**Exercise goal**
All entries are to be returned verbatim.

Given records Start Marker

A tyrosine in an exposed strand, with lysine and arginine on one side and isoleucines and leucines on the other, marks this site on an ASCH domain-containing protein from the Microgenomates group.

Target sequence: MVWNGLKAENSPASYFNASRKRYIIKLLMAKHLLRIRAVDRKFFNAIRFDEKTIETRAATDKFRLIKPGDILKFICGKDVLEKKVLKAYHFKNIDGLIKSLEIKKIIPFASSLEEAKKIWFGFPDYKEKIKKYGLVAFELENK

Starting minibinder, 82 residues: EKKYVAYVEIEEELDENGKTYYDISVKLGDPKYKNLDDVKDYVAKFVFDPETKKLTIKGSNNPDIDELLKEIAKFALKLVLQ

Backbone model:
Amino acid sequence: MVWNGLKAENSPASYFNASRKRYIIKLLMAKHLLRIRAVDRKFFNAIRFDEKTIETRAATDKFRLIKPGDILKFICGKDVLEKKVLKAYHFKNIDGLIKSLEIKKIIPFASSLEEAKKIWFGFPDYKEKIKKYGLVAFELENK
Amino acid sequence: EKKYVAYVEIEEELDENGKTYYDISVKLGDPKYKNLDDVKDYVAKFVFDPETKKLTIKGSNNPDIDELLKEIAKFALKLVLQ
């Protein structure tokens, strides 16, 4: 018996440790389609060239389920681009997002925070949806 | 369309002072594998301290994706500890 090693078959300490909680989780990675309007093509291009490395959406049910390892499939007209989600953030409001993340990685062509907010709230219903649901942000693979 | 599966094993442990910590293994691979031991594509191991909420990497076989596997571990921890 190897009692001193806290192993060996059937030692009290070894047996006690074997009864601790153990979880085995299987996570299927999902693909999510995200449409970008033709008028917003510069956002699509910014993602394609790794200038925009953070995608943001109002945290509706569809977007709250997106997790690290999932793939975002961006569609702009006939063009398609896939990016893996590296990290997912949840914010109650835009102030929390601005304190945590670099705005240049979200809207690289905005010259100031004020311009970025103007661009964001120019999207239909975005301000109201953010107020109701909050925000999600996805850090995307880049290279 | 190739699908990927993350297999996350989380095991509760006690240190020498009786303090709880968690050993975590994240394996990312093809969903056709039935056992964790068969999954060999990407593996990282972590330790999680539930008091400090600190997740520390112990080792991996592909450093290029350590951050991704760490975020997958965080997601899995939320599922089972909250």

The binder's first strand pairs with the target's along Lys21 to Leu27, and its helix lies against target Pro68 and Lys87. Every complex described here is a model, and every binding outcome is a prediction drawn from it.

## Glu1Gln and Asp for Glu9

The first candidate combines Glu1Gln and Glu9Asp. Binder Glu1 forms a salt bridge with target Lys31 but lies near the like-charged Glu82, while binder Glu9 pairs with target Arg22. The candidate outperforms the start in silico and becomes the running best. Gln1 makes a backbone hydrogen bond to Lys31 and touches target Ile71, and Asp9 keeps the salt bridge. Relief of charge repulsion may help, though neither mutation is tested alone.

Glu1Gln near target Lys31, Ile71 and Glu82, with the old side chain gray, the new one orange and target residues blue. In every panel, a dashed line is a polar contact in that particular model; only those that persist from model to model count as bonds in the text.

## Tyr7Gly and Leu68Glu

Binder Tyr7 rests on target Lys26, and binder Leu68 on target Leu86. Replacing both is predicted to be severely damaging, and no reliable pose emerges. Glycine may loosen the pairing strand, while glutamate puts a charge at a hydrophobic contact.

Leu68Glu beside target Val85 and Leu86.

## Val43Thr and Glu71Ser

Given records End Marker

**Answer section**
A tyrosine in an exposed strand, with lysine and arginine on one side and isoleucines and leucines on the other, marks this site on an ASCH domain-containing protein from the Microgenomates group.

Target sequence: MVWNGLKAENSPASYFNASRKRYIIKLLMAKHLLRIRAVDRKFFNAIRFDEKTIETRAATDKFRLIKPGDILKFICGKDVLEKKVLKAYHFKNIDGLIKSLEIKKIIPFASSLEEAKKIWFGFPDYKEKIKKYGLVAFELENK

Starting minibinder, 82 residues: EKKYVAYVEIEEELDENGKTYYDISVKLGDPKYKNLDDVKDYVAKFVFDPETKKLTIKGSNNPDIDELLKEIAKFALKLVLQ

Backbone model:
Amino acid sequence: MVWNGLKAENSPASYFNASRKRYIIKLLMAKHLLRIRAVDRKFFNAIRFDEKTIETRAATDKFRLIKPGDILKFICGKDVLEKKVLKAYHFKNIDGLIKSLEIKKIIPFASSLEEAKKIWFGFPDYKEKIKKYGLVAFELENK
Amino acid sequence: EKKYVAYVEIEEELDENGKTYYDISVKLGDPKYKNLDDVKDYVAKFVFDPETKKLTIKGSNNPDIDELLKEIAKFALKLVLQ
């Protein structure tokens, strides 16, 4: 018996440790389609060239389920681009997002925070949806 | 369309002072594998301290994706500890 090693078959300490909680989780990675309007093509291009490395959406049910390892499939007209989600953030409001993340990685062509907010709230219903649901942000693979 | 599966094993442990910590293994691979031991594509191991909420990497076989596997571990921890 190897009692001193806290192993060996059937030692009290070894047996006690074997009864601790153990979880085995299987996570299927999902693909999510995200449409970008033709008028917003510069956002699509910014993602394609790794200038925009953070995608943001109002945290509706569809977007709250997106997790690290999932793939975002961006569609702009006939063009398609896939990016893996590296990290997912949840914010109650835009102030929390601005304190945590670099705005240049979200809207690289905005010259100031004020311009970025103007661009964001120019999207239909975005301000109201953010107020109701909050925000999600996805850090995307880049290279 | 190739699908990927993350297999996350989380095991509760006690240190020498009786303090709880968690050993975590994240394996990312093809969903056709039935056992964790068969999954060999990407593996990282972590330790999680539930008091400090600190997740520390112990080792991996592909450093290029350590951050991704760490975020997958965080997601899995939320599922089972909250």

The binder's first strand pairs with the target's along Lys21 to Leu27, and its helix lies against target Pro68 and Lys87. Every complex described here is a model, and every binding outcome is a prediction drawn from it.

## Glu1Gln and Asp for Glu9

The first candidate combines Glu1Gln and Glu9Asp. Binder Glu1 forms a salt bridge with target Lys31 but lies near the like-charged Glu82, while binder Glu9 pairs with target Arg22. The candidate outperforms the start in silico and becomes the running best. Gln1 makes a backbone hydrogen bond to Lys31 and touches target Ile71, and Asp9 keeps the salt bridge. Relief of charge repulsion may help, though neither mutation is tested alone.

Glu1Gln near target Lys31, Ile71 and Glu82, with the old side chain gray, the new one orange and target residues blue. In every panel, a dashed line is a polar contact in that particular model; only those that persist from model to model count as bonds in the text.

## Tyr7Gly and Leu68Glu

Binder Tyr7 rests on target Lys26, and binder Leu68 on target Leu86. Replacing both is predicted to be severely damaging, and no reliable pose emerges. Glycine may loosen the pairing strand, while glutamate puts a charge at a hydrophobic contact.

Leu68Glu beside target Val85 and Leu86.

## Val43Thr and Glu71Ser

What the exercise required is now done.